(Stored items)
____

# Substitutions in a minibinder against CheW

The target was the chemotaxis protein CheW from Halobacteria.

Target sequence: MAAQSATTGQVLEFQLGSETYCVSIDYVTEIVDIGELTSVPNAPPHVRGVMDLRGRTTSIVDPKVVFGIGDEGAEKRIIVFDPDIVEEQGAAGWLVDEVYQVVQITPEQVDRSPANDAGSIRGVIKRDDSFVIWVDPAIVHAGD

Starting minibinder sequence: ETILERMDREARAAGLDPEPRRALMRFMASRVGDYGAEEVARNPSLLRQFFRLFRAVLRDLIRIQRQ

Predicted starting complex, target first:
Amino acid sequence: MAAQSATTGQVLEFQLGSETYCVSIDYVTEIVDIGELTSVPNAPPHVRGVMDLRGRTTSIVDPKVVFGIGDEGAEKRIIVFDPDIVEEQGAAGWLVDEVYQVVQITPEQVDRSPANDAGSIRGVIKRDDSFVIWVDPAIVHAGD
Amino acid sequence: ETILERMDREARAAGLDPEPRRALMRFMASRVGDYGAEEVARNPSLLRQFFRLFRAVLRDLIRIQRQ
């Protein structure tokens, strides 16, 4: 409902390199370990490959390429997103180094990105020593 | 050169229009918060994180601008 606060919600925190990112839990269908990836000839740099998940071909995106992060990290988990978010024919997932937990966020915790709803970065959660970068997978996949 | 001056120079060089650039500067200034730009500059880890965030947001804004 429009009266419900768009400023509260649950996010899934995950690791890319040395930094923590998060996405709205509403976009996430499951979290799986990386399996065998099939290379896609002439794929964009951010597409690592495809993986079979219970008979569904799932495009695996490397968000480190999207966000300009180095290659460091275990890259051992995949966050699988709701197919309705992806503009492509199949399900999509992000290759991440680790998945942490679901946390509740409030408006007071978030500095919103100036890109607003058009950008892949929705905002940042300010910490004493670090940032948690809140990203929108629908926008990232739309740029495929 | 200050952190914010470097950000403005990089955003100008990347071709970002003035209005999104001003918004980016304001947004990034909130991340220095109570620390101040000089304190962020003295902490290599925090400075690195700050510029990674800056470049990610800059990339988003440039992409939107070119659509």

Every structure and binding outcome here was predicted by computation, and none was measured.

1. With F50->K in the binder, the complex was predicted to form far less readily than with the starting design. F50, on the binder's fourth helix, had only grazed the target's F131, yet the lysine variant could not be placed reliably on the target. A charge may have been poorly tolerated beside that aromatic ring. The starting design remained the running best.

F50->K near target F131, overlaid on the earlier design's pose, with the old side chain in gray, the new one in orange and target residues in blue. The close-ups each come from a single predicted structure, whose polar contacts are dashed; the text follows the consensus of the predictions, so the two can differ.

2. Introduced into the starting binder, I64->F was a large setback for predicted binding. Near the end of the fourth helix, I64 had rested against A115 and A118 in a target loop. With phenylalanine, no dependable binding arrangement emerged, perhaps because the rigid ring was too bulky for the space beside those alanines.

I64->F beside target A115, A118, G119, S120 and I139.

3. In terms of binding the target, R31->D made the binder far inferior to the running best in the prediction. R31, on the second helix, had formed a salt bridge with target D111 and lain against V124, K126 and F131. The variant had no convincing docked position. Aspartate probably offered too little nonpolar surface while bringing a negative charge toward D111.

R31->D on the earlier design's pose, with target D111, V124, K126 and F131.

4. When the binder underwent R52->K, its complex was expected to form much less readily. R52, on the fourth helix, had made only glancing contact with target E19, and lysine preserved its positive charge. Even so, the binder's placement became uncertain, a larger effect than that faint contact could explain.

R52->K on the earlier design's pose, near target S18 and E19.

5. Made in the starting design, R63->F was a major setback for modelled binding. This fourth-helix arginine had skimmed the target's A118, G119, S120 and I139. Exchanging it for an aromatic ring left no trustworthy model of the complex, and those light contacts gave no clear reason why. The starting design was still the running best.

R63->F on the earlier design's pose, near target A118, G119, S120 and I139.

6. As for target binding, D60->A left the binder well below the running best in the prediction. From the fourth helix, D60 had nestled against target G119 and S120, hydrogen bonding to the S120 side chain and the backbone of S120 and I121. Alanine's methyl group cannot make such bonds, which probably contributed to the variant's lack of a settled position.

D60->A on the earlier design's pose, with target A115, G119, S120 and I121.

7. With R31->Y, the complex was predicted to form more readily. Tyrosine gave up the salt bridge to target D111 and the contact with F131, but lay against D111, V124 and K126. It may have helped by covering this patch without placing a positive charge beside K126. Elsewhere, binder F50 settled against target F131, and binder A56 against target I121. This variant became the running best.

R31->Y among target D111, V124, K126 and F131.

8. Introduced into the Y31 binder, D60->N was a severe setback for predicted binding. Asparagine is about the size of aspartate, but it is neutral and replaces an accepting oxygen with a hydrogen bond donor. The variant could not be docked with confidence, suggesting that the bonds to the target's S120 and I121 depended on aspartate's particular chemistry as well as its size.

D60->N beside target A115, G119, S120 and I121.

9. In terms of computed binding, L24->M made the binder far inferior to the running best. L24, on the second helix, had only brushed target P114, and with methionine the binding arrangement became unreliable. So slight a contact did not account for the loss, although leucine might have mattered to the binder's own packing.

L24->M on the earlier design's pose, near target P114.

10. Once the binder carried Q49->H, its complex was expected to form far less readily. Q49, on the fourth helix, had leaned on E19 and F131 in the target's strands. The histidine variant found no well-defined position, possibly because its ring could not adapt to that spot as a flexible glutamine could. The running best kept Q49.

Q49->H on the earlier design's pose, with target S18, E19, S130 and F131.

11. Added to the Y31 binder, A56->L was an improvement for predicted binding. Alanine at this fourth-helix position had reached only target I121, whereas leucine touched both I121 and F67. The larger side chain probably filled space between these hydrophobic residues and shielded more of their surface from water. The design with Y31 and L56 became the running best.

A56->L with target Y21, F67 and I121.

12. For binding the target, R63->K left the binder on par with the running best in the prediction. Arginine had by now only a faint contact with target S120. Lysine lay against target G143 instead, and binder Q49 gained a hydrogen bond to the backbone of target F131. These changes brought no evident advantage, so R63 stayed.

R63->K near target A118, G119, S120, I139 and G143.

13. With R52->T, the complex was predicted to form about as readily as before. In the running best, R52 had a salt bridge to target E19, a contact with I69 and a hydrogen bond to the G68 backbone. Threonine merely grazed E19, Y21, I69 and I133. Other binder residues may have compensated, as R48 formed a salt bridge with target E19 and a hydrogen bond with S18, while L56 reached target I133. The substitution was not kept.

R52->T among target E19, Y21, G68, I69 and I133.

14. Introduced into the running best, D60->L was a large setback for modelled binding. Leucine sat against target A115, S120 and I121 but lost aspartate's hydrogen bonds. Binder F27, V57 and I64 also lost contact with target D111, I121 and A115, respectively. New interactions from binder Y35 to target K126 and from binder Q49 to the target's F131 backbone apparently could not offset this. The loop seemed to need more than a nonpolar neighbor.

____

ACTIVITY. From the line holding "2. Introduced into" to the line holding "R52->K on the", inclusive, restate each line above exactly as written.

TASK OUTPUT.
2. Introduced into the starting binder, I64->F was a large setback for predicted binding. Near the end of the fourth helix, I64 had rested against A115 and A118 in a target loop. With phenylalanine, no dependable binding arrangement emerged, perhaps because the rigid ring was too bulky for the space beside those alanines.

I64->F beside target A115, A118, G119, S120 and I139.

3. In terms of binding the target, R31->D made the binder far inferior to the running best in the prediction. R31, on the second helix, had formed a salt bridge with target D111 and lain against V124, K126 and F131. The variant had no convincing docked position. Aspartate probably offered too little nonpolar surface while bringing a negative charge toward D111.

R31->D on the earlier design's pose, with target D111, V124, K126 and F131.

4. When the binder underwent R52->K, its complex was expected to form much less readily. R52, on the fourth helix, had made only glancing contact with target E19, and lysine preserved its positive charge. Even so, the binder's placement became uncertain, a larger effect than that faint contact could explain.

R52->K on the earlier design's pose, near target S18 and E19.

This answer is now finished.